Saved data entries
++++++
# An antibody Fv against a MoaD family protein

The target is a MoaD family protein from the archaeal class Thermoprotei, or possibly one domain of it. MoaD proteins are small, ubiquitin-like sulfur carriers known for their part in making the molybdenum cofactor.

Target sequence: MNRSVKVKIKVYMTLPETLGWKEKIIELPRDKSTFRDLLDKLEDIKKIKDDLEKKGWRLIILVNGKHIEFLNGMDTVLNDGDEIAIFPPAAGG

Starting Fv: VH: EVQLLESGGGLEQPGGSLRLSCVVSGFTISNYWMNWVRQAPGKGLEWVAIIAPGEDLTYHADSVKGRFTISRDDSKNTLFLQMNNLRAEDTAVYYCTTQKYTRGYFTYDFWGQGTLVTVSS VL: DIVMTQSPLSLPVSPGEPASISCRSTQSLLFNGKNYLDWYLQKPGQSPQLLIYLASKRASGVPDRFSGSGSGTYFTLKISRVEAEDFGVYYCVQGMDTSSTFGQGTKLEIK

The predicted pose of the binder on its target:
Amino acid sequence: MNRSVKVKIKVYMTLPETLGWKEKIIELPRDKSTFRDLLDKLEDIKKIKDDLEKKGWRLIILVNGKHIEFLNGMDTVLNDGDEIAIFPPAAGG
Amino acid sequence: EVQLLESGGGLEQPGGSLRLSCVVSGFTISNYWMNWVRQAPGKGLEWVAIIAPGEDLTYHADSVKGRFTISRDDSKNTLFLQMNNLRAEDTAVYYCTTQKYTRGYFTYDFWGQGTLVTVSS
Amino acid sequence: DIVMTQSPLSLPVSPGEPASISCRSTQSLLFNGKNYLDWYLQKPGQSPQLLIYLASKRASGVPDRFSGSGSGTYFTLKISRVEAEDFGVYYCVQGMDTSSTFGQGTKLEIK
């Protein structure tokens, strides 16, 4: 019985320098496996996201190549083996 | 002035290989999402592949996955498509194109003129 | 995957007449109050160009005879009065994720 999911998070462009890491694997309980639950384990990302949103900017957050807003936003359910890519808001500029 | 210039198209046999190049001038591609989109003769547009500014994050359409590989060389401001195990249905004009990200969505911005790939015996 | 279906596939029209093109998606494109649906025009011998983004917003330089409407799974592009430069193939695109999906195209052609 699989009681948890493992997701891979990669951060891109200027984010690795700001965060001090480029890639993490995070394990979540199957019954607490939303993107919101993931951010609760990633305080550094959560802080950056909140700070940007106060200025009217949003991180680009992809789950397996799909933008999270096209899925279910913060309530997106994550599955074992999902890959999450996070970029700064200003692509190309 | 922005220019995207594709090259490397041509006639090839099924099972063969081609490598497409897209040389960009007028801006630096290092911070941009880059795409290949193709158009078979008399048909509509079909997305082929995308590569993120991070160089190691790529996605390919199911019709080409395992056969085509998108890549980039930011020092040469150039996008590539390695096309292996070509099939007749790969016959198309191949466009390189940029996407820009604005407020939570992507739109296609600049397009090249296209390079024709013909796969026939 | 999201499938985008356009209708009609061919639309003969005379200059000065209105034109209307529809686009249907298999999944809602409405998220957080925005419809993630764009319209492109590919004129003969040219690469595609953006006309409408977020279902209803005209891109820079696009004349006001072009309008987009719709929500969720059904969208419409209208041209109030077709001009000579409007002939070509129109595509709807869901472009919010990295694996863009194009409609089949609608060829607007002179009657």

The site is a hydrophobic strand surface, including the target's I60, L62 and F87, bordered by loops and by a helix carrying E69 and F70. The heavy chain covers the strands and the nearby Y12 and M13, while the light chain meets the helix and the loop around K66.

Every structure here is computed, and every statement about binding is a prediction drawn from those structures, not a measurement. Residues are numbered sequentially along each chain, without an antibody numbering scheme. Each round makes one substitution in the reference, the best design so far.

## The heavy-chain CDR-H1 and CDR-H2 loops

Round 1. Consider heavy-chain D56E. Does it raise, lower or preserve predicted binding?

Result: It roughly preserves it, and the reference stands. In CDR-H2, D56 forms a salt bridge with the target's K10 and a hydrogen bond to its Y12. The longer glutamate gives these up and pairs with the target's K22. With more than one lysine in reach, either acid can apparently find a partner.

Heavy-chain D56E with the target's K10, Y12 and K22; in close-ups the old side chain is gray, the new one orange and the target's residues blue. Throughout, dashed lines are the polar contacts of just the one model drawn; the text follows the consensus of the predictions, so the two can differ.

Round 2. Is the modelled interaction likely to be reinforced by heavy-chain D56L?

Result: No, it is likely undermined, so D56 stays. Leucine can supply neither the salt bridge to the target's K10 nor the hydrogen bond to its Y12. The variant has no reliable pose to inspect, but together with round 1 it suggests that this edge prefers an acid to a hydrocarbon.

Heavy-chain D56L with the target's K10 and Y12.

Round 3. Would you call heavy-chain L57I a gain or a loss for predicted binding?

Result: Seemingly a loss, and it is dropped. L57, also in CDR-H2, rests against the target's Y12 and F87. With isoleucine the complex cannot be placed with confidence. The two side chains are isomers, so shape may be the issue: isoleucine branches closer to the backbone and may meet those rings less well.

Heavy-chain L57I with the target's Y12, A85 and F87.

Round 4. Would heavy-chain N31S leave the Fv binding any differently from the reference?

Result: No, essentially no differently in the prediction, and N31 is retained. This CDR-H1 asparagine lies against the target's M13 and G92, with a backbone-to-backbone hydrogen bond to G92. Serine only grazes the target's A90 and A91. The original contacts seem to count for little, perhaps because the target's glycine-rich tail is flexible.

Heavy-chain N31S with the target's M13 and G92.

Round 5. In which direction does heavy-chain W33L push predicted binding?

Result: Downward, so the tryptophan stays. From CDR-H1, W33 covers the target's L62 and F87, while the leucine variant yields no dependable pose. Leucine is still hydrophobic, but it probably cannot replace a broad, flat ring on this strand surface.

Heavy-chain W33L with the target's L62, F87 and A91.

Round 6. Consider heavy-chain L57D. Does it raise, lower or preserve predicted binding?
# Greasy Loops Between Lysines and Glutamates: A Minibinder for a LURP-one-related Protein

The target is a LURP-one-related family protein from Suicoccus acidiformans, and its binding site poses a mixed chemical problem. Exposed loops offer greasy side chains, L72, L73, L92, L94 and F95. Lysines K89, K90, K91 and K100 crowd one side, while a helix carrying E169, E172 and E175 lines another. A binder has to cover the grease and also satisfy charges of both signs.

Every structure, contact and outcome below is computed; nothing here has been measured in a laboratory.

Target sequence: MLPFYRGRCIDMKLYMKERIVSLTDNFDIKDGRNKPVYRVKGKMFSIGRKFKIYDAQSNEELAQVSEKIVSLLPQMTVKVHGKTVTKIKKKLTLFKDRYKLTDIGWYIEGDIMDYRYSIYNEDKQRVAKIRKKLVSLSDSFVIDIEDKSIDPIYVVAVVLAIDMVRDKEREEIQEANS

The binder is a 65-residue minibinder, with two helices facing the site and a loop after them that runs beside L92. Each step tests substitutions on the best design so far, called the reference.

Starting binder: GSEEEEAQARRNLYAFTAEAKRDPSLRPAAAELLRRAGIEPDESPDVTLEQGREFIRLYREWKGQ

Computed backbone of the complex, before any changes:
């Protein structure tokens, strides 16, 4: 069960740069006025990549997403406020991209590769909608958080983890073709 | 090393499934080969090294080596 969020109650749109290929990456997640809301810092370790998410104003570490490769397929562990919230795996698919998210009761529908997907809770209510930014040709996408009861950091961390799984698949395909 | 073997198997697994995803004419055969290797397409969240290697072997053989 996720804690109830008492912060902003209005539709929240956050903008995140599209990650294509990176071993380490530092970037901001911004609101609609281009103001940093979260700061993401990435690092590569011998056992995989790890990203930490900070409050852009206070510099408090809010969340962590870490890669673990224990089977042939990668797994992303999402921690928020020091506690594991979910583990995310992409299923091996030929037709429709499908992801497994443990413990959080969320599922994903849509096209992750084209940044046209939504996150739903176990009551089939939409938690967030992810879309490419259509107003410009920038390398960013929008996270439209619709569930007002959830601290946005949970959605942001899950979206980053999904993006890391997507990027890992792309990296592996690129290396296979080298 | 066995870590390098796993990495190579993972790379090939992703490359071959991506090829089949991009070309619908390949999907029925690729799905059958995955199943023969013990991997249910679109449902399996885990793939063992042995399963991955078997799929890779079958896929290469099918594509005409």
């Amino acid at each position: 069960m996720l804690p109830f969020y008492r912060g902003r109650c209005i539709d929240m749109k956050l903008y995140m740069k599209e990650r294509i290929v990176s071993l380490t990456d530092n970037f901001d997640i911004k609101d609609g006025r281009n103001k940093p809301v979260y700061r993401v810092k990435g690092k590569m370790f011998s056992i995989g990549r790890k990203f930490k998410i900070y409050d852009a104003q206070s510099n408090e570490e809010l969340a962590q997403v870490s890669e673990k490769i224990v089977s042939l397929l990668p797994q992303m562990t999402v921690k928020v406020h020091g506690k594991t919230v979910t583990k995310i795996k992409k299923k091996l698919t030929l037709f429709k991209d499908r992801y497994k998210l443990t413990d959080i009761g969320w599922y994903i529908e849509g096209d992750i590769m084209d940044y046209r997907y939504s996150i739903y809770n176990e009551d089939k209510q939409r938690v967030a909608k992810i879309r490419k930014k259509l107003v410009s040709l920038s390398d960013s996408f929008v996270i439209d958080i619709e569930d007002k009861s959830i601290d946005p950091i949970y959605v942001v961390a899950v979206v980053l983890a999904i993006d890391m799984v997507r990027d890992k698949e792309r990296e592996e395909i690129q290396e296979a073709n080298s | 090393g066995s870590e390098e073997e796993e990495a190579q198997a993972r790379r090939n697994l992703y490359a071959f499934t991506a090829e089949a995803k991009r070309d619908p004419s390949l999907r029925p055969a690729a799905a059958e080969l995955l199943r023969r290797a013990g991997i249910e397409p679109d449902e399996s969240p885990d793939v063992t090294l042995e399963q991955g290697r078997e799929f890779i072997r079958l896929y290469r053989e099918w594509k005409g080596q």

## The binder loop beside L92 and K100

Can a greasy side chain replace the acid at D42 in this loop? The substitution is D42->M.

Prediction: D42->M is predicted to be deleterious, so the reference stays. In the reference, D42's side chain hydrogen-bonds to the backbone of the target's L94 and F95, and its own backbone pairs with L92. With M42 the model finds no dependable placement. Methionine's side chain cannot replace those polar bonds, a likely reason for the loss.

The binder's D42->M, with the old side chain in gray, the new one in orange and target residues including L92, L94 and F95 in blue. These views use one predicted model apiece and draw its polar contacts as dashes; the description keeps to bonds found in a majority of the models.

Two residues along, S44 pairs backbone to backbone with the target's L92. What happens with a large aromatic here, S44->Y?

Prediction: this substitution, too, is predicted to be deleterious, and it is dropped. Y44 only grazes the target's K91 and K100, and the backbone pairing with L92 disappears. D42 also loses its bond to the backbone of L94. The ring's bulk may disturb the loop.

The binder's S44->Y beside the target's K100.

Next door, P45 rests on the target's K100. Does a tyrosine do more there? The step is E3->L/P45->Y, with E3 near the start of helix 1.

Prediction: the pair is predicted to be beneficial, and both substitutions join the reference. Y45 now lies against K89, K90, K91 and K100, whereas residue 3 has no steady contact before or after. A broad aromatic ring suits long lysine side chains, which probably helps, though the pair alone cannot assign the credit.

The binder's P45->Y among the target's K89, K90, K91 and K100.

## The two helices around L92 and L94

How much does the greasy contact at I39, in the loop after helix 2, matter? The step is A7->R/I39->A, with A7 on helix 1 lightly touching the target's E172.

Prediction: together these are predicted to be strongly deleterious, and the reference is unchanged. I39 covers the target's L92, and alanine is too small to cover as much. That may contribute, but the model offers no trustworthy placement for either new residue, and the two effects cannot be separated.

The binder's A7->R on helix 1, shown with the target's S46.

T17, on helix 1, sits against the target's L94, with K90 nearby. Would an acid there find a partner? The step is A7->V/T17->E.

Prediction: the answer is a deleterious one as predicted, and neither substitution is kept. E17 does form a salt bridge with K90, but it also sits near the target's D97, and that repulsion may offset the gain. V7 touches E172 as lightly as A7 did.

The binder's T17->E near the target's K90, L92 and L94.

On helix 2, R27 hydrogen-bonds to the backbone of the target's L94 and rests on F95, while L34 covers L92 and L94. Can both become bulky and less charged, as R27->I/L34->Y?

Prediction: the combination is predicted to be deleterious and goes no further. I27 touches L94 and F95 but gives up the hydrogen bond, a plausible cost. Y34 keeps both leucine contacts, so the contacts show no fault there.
++++++
◆ **Exercise**
The response must hold only the lines above from the line with "How much does" through the line with "The binder's A7->R", each copied exactly, both ends kept.

◆ **Answer box**
How much does the greasy contact at I39, in the loop after helix 2, matter? The step is A7->R/I39->A, with A7 on helix 1 lightly touching the target's E172.

Prediction: together these are predicted to be strongly deleterious, and the reference is unchanged. I39 covers the target's L92, and alanine is too small to cover as much. That may contribute, but the model offers no trustworthy placement for either new residue, and the two effects cannot be separated.

The binder's A7->R on helix 1, shown with the target's S46.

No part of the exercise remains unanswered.